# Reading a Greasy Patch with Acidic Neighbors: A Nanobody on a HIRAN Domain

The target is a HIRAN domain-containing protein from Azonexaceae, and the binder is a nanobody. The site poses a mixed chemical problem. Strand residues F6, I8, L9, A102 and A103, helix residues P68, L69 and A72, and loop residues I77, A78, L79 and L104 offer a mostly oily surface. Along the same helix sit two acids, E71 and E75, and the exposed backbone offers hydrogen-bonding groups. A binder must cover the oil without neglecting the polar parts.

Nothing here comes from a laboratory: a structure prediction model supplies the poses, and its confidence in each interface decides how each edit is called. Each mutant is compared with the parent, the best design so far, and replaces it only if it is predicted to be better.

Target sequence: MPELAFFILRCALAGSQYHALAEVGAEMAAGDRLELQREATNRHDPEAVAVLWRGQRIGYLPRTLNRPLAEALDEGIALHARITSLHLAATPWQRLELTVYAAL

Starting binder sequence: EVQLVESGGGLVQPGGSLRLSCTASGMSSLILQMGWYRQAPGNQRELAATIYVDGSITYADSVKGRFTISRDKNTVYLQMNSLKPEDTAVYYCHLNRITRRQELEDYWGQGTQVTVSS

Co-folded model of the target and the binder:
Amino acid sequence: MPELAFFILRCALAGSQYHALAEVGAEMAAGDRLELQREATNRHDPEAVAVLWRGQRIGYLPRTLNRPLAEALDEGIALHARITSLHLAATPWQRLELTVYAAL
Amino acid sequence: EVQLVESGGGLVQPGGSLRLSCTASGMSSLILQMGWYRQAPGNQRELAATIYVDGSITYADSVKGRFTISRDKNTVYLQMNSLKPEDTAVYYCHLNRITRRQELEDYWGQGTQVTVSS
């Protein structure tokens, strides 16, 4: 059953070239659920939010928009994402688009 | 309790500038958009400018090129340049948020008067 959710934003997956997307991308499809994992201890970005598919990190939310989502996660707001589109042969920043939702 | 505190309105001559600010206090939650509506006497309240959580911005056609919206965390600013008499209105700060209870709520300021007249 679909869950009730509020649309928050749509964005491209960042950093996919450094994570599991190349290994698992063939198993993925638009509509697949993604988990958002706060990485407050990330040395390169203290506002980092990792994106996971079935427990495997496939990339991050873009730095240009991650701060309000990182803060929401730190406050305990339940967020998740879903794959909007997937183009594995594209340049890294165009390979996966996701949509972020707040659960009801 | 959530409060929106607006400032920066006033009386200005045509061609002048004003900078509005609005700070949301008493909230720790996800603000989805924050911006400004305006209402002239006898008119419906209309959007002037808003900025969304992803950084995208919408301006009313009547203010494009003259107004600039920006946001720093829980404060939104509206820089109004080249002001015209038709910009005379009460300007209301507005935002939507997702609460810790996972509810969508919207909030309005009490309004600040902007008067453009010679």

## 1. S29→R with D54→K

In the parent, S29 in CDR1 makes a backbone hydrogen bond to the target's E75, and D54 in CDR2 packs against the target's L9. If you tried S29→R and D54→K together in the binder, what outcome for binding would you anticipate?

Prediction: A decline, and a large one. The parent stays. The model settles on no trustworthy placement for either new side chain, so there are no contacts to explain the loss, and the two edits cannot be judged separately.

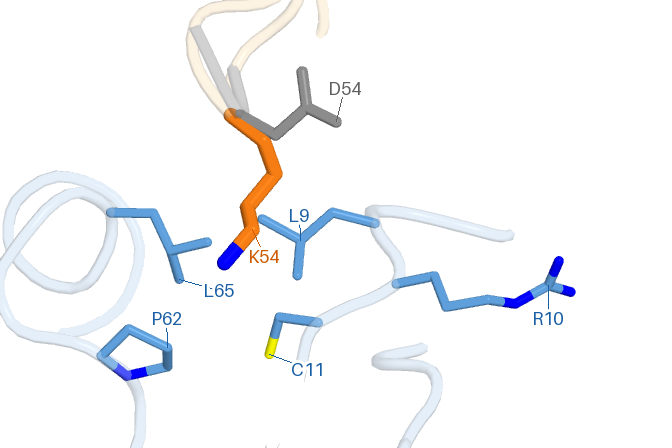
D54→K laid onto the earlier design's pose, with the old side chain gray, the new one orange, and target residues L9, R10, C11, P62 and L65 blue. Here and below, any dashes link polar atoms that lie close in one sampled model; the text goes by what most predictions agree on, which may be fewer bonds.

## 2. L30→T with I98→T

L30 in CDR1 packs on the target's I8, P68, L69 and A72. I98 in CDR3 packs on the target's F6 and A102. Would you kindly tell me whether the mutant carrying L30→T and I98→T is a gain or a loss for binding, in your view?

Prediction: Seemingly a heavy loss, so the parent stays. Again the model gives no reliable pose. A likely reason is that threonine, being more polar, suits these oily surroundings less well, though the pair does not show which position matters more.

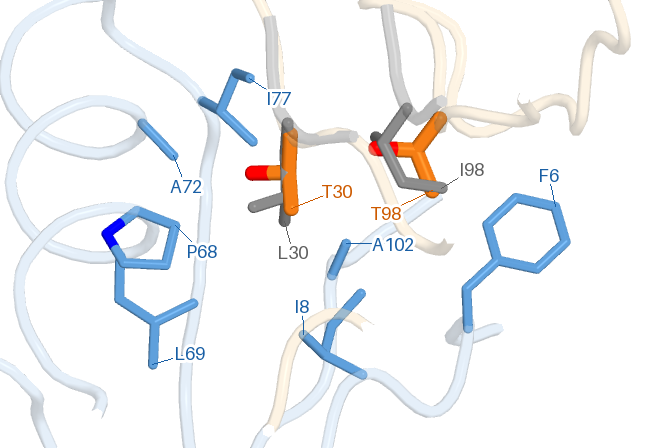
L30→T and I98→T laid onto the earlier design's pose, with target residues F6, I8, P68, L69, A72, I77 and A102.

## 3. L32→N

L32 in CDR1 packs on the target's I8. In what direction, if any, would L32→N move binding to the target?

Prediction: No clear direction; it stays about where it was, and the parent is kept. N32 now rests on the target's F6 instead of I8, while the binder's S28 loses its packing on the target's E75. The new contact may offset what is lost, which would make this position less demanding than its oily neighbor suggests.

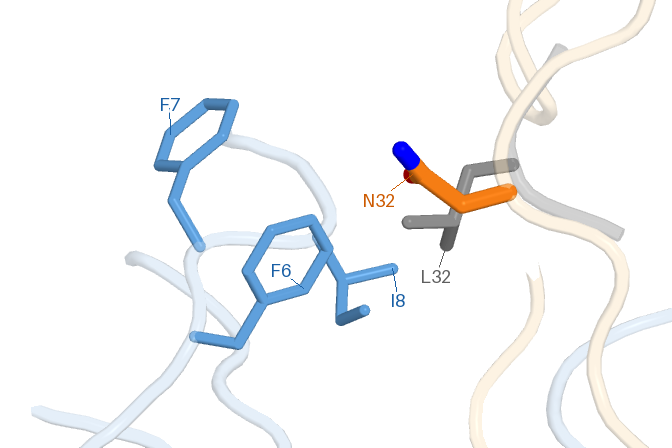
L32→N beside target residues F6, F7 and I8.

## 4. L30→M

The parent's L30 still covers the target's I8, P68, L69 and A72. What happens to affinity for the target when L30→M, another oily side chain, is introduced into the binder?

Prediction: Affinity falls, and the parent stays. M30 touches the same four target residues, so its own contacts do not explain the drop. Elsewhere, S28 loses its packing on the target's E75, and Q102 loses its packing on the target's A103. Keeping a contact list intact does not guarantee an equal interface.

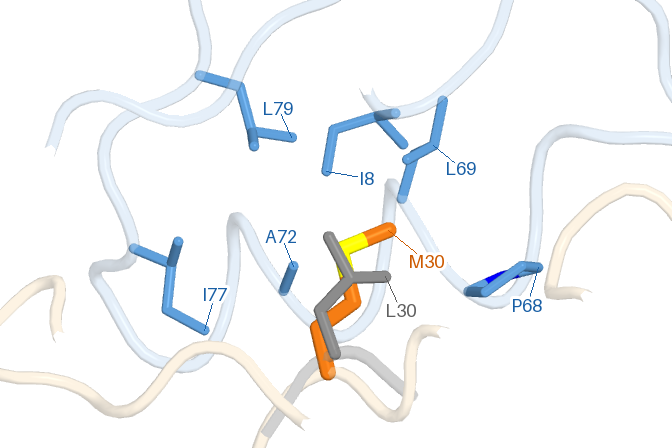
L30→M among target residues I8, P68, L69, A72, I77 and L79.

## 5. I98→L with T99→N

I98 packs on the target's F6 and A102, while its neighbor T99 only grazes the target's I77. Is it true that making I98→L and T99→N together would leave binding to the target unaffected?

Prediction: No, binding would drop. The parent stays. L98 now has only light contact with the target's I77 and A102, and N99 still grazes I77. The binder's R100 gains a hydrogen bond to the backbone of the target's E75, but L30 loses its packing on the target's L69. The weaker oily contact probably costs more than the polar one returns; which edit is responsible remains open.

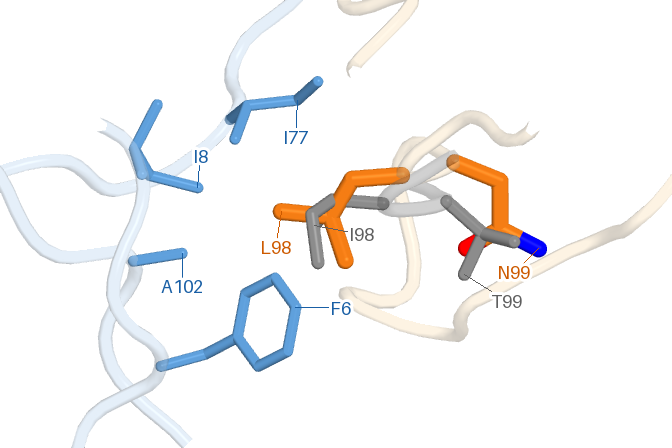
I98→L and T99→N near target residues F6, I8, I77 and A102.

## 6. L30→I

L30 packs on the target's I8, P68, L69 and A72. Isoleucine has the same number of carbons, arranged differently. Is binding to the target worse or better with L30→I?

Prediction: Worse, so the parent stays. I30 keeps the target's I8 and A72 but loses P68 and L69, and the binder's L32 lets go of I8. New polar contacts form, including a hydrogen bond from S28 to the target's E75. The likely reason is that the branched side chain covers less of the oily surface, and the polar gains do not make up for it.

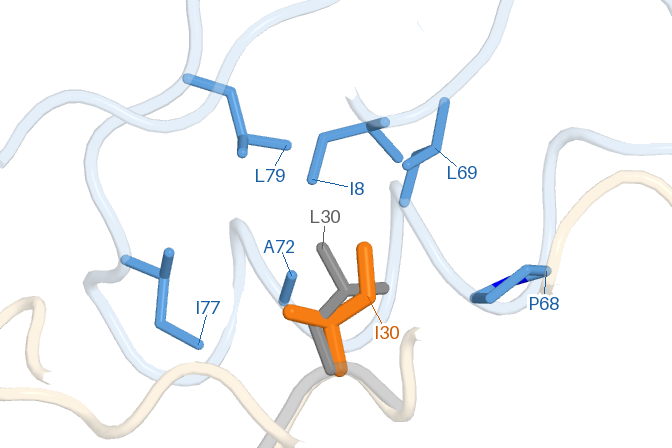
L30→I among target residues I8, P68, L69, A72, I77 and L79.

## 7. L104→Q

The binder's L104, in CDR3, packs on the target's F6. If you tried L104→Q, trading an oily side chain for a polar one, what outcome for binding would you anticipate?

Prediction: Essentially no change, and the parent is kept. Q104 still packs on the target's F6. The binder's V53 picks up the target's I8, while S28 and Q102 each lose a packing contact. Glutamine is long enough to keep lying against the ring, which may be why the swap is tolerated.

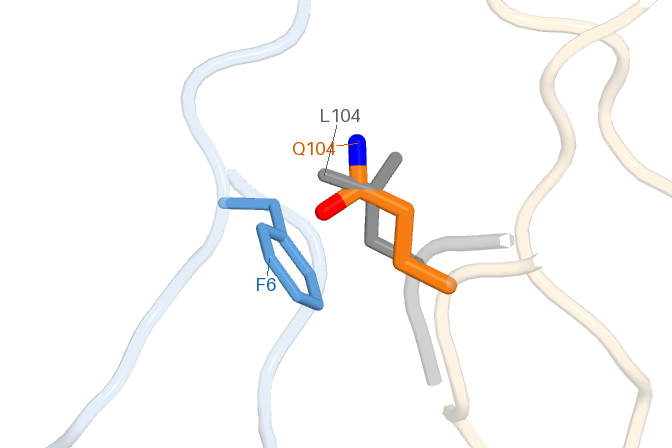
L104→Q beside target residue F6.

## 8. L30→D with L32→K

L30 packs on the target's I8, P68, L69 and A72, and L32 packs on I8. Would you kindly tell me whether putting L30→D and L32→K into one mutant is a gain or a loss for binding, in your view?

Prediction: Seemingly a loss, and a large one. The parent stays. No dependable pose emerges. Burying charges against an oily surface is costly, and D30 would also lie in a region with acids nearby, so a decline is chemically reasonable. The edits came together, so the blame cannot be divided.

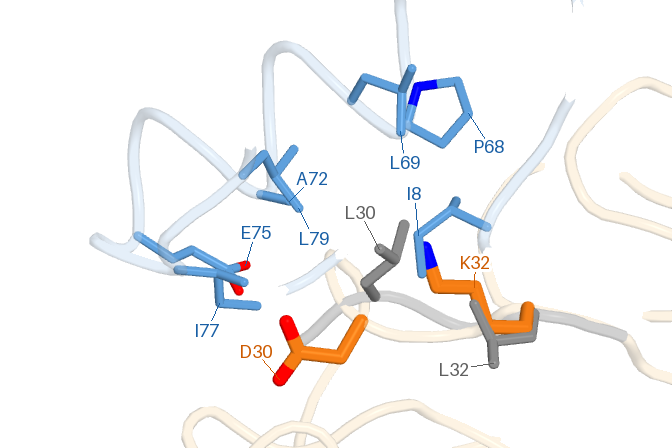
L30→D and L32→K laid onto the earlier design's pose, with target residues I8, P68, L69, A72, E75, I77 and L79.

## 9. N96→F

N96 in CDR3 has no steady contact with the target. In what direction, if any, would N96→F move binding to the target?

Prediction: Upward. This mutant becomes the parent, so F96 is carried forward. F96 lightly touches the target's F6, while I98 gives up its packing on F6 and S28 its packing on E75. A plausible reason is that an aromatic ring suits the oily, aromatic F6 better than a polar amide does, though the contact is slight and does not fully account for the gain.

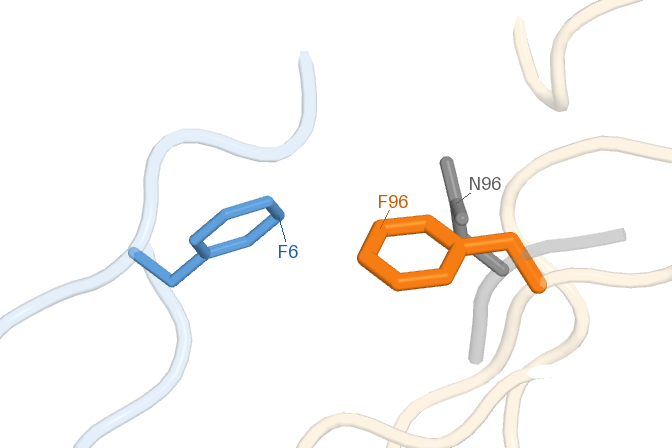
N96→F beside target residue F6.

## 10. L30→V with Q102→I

◇ ◇ ◇ ◇ ◇

▶ **WORK TASK**
Go through the material and select each line with the string "MPELAFFILRCALAGSQYHALAEVGAEMAAGDRLELQREATNRHDPEAVAVLWRGQRIGYLPRTLNRPLAEALDEGIALHARITSLHLAATPWQRLELTVYAAL" in it.

▶ **PROBLEM SOLUTION**
Target sequence: MPELAFFILRCALAGSQYHALAEVGAEMAAGDRLELQREATNRHDPEAVAVLWRGQRIGYLPRTLNRPLAEALDEGIALHARITSLHLAATPWQRLELTVYAAL
Amino acid sequence: MPELAFFILRCALAGSQYHALAEVGAEMAAGDRLELQREATNRHDPEAVAVLWRGQRIGYLPRTLNRPLAEALDEGIALHARITSLHLAATPWQRLELTVYAAL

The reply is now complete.